Karnes is an assistant professor in the University of Arizona College of Pharmacy in Tucson. He contributed to the study as a former postdoctoral fellow in Clinical Pharmacology at Vanderbilt. Bastarache is lead data scientist in the Vanderbilt Center for Precision Medicine, which Denny directs.
HLAs (human leukocyte antigens) are proteins expressed on the surfaces of cells that—like nametags—enable the immune system to distinguish "self" tissues of the body from "non-self," such as invading pathogens.
Individual variations in HLA genes also have been linked to adverse drug reactions, rejection of transplanted organs and autoimmune diseases including type 1 diabetes and rheumatoid arthritis, in which the immune system mistakes normal tissue for a foreign invader and attacks it.
Previous studies have identified associations between the HLA system and individual "phenotypes," including autoimmune and other diseases, symptoms and other characteristics. The current investigation—called a "phenome-wide association study" or PheWAS—scanned patients' entire "phenome" of all health characteristics as noted in the EHR.

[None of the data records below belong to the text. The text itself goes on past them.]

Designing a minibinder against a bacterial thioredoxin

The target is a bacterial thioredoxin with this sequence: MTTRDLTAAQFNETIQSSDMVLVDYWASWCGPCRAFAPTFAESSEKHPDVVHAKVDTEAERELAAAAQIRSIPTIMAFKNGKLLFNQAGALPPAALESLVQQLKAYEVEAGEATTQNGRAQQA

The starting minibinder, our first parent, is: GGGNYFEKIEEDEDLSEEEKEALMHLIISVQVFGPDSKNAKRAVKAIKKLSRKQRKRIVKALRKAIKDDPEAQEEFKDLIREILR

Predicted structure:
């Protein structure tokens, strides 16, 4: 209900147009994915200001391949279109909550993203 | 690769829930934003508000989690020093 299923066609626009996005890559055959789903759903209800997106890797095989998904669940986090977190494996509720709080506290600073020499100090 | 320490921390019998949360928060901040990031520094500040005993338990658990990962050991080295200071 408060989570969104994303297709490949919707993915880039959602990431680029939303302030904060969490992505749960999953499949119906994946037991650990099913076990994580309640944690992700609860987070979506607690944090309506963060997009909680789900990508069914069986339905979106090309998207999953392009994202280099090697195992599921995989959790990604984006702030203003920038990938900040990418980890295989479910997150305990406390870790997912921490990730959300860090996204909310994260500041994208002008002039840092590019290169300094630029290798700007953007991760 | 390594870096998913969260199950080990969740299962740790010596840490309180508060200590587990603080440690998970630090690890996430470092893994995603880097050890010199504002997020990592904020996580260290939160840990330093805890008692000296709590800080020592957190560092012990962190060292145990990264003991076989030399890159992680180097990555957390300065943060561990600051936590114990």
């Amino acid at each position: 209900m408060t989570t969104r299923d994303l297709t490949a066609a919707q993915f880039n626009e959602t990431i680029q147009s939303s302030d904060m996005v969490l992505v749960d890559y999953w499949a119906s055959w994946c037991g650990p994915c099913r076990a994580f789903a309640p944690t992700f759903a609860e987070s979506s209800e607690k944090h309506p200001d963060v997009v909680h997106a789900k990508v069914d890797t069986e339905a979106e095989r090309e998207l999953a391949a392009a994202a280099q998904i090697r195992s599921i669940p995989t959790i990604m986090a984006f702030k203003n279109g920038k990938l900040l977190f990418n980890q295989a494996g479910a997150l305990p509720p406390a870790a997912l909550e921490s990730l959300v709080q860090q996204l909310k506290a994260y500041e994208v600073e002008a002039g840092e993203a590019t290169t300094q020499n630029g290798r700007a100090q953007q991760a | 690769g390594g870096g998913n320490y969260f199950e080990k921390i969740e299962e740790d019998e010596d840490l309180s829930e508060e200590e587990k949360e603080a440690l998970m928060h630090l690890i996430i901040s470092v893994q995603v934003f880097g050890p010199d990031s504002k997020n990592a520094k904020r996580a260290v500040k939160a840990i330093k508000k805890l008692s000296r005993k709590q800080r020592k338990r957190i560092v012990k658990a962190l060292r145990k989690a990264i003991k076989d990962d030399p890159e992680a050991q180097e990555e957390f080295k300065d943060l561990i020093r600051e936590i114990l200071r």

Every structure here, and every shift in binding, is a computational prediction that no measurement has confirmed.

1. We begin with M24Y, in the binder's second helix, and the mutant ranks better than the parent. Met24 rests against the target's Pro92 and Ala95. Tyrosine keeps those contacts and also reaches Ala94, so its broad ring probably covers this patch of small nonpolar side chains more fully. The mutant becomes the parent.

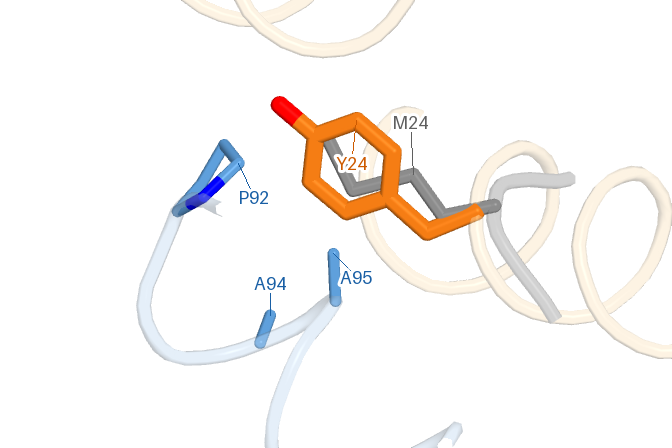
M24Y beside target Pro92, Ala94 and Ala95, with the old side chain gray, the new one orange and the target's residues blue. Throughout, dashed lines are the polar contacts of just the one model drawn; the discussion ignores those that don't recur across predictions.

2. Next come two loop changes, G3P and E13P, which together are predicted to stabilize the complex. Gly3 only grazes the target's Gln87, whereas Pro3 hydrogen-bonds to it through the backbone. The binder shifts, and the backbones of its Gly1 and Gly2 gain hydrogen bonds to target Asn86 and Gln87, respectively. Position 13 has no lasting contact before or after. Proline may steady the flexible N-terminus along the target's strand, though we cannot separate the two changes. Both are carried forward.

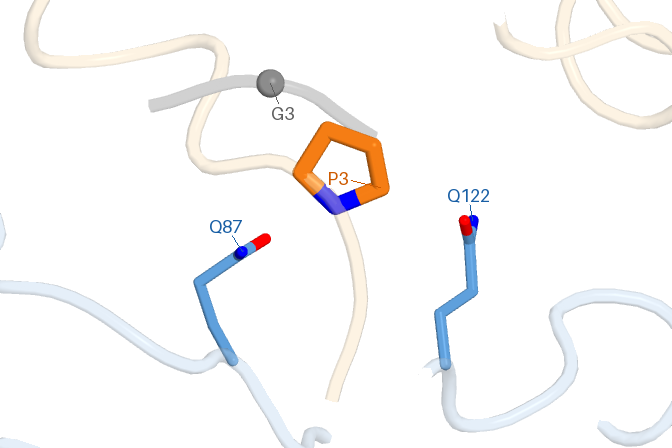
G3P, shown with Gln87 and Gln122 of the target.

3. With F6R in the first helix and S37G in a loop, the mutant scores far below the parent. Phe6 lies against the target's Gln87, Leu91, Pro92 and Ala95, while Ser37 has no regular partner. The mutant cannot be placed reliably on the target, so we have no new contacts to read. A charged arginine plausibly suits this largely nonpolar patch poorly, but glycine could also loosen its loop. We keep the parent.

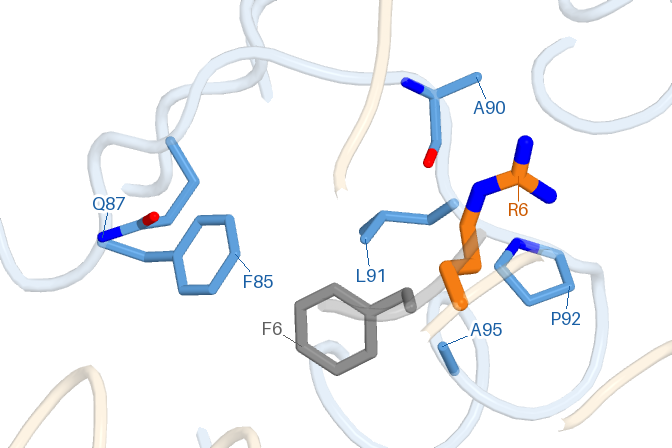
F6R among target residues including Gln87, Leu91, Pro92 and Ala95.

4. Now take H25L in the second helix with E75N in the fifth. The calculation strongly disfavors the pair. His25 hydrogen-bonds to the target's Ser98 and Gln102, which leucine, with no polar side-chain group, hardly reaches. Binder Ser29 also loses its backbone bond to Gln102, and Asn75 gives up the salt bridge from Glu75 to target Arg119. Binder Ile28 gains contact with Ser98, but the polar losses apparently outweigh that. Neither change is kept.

Prior studies have typically studied only one or a handful of diseases at a time. By studying many diseases at once this study was able to show that many HLA types affect multiple diseases but in different ways.
For example, some HLA types place a person at risk for both type1 diabetes and rheumatoid arthritis, while others place one at risk for type 1 diabetes but protected against rheumatoid arthritis.
The study was made possible by DNA databases maintained at VUMC and the Marshfield Clinic Personalized Medicine Research Project in Marshfield, Wisconsin.
To date, more than 230,000 samples from different individuals have been stored in BioVU, Vanderbilt's massive DNA database. Genetic samples are linked to the corresponding EHRs in which identifying information has been deleted to protect patient privacy.
From the genetic code, the researchers inferred which HLAs would be expected to be expressed in nearly 29,000 individuals whose DNA samples were stored in BioVU and another 8,400 samples provided by Scott Hebbring, Ph.D., and colleagues from the Marshfield Clinic.
The EHRs from these individuals were screened for the presence of nearly 1,400 different phenotypes that could be linked to the HLA genes.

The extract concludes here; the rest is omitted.